O presidente do Novo, Eduardo Ribeiro, orientou os vereadores do partido a proporem moções de repúdio contra o ministro Alexandre de Moraes, do STF, buscando apoio suprapartidário para pressionar o Senado a abrir um processo de impeachment. A sigla acusa o magistrado de abuso de poder, citando sua atuação no inquérito das Fake News, suspeitas de monitoramento ilegal do colega André Mendonça e suposta proximidade imprópria com o Banco Master, que possui contratos com a esposa do ministro.
BRASÍLIA - O presidente do Novo, Eduardo Ribeiro, distribuiu nesta quinta-feira, 10, uma circular em que orienta vereadores da legenda a proporem moção de repúdio contra o ministro Alexandre de Moraes, do Supremo Tribunal Federal (STF). A articulação tem como objetivo mobilizar a sociedade e criar pressão sobre senadores para a abertura de um processo de impeachment.
No documento, distribuído aos diretórios municipais do partido, as orientações determinam que os eleitos nos municípios busquem apoio de membros de outras siglas, para dar caráter suprapartidário à iniciativa. Também defendem que, uma vez colhidas as assinaturas e aprovada, a moção seja enviada às presidências do Senado e do Presidência do STF, à Procuradoria-Geral da República (PGR) e ao Conselho Nacional de Justiça (CNJ).
A articulação também coincide com a proximidade da sessão em que os ministros vão decidir se tomarão providências sobre Moraes.
"Que as Câmaras Municipais do País digam, uma a uma, aquilo que o Senado Federal vergonhosamente se omite em dizer. Nenhum Poder está acima da Constituição e os abusos precisam ser enfrentados", declarou Eduardo Ribeiro, presidente do Novo.
O Novo cita uma série de atos suspeitos pelos quais Moraes tem sido pressionado, como os contratos milionários de sua mulher, a advogada Viviane Barci de Moraes, com o Banco Master, de Daniel Vorcaro, e a proximidade entre o ministro e o empresário, detalhada em relatório da Polícia Federal.
Investigações mostram que o agora ex-banqueiro perguntou ao magistrado se deveria deixar o Brasil. Também pediu que Moraes intercedesse em seu nome junto ao procurador-geral da República, Paulo Gonet, e ao diretor-geral da Polícia Federal, Andrei Rodrigues.

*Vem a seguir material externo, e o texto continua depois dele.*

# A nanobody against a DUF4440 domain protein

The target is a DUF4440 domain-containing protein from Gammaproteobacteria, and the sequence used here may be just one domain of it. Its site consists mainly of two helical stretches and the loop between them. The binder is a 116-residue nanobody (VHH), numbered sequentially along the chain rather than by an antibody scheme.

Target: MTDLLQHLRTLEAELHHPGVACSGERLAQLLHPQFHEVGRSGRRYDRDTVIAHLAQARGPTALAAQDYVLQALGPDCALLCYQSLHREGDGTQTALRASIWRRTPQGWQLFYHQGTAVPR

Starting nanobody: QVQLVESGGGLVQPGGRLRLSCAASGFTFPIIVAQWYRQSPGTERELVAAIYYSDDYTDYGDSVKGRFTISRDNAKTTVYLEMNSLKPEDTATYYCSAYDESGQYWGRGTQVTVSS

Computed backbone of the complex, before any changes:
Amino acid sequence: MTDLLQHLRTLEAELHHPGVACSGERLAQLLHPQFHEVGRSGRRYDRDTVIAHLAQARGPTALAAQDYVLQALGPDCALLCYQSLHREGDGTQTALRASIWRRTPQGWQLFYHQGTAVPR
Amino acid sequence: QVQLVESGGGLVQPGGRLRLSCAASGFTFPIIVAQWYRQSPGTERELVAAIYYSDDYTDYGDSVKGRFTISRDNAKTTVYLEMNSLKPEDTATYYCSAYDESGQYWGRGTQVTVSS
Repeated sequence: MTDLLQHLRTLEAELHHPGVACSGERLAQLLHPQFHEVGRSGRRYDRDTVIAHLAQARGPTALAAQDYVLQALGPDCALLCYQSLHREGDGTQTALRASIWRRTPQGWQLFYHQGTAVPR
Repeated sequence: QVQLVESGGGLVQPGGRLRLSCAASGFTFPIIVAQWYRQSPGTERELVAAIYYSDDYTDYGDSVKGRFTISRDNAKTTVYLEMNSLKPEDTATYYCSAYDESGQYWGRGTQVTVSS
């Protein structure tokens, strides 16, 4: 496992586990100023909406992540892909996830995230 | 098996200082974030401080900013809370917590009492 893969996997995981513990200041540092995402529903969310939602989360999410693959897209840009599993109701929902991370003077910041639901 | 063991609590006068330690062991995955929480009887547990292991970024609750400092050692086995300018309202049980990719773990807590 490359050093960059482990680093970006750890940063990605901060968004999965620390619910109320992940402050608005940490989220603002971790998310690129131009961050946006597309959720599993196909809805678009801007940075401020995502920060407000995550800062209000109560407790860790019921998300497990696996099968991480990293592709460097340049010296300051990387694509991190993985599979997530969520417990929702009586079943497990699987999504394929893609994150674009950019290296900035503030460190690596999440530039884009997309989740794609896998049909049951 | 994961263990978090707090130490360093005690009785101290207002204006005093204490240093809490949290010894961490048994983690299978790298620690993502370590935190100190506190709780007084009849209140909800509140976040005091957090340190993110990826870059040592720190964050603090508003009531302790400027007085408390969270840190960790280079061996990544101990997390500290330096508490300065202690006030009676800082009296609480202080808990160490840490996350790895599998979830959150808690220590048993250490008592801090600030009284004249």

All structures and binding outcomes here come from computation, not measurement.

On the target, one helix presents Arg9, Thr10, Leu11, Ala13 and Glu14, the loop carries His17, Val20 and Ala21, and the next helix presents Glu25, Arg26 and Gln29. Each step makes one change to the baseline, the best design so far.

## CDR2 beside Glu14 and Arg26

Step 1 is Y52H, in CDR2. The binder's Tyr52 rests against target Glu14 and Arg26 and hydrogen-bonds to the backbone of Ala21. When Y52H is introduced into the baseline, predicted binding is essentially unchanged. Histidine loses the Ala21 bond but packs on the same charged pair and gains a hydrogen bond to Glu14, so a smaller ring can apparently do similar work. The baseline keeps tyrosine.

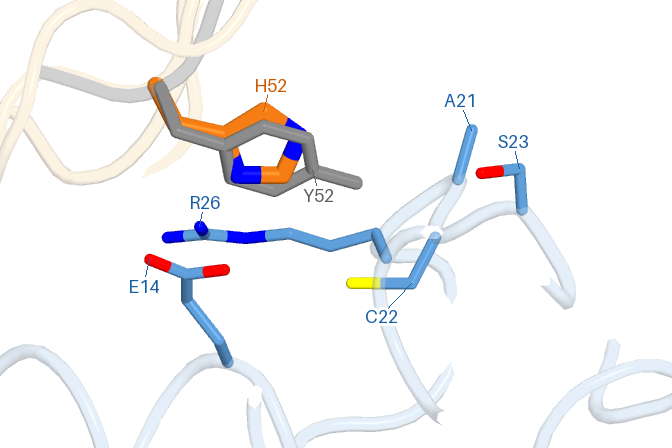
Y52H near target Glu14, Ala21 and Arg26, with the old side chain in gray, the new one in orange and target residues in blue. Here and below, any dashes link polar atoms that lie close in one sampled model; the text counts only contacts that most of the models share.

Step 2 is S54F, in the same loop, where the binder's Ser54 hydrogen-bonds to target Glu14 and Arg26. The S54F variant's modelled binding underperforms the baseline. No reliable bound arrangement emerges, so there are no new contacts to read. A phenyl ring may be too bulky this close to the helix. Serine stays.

O Novo se baseia ainda em acusação feita pelo também membro do STF André Mendonça, segundo quem Moraes utilizou relatório reservado para monitorá-lo. Conforme revelou o Estadão, o documento não tinha caráter probatório nem assinatura ou impressão timbrada da PF.
Associação de delegados defendeu que o material não poderia ter sido utilizado.
Na circular, o partido também cita a controversa atuação de Moraes no âmbito do inquérito das Fake News, utilizado pelo ministro para atuar de ofício, sem provocação de órgãos investigativos. O instrumento foi utilizado para cruzar uma série de limites e, por isso, foi criticado por servir ao abuso de poder.
Pessoas incluídas não tiveram acesso às acusações feitas contra elas, nem mesmo quando foram alvo de medidas cautelares, como a derrubada de perfis nas redes sociais.
A mais recente medida de exceção foi um mandado de busca e apreensão contra o jornalista maranhense Luís Pablo por publicações sobre o uso de carros do Tribunal de Justiça do Estado.
O presidente do STF, Edson Fachin, avocou para si a relatoria do inquérito, retirando-o de Moraes.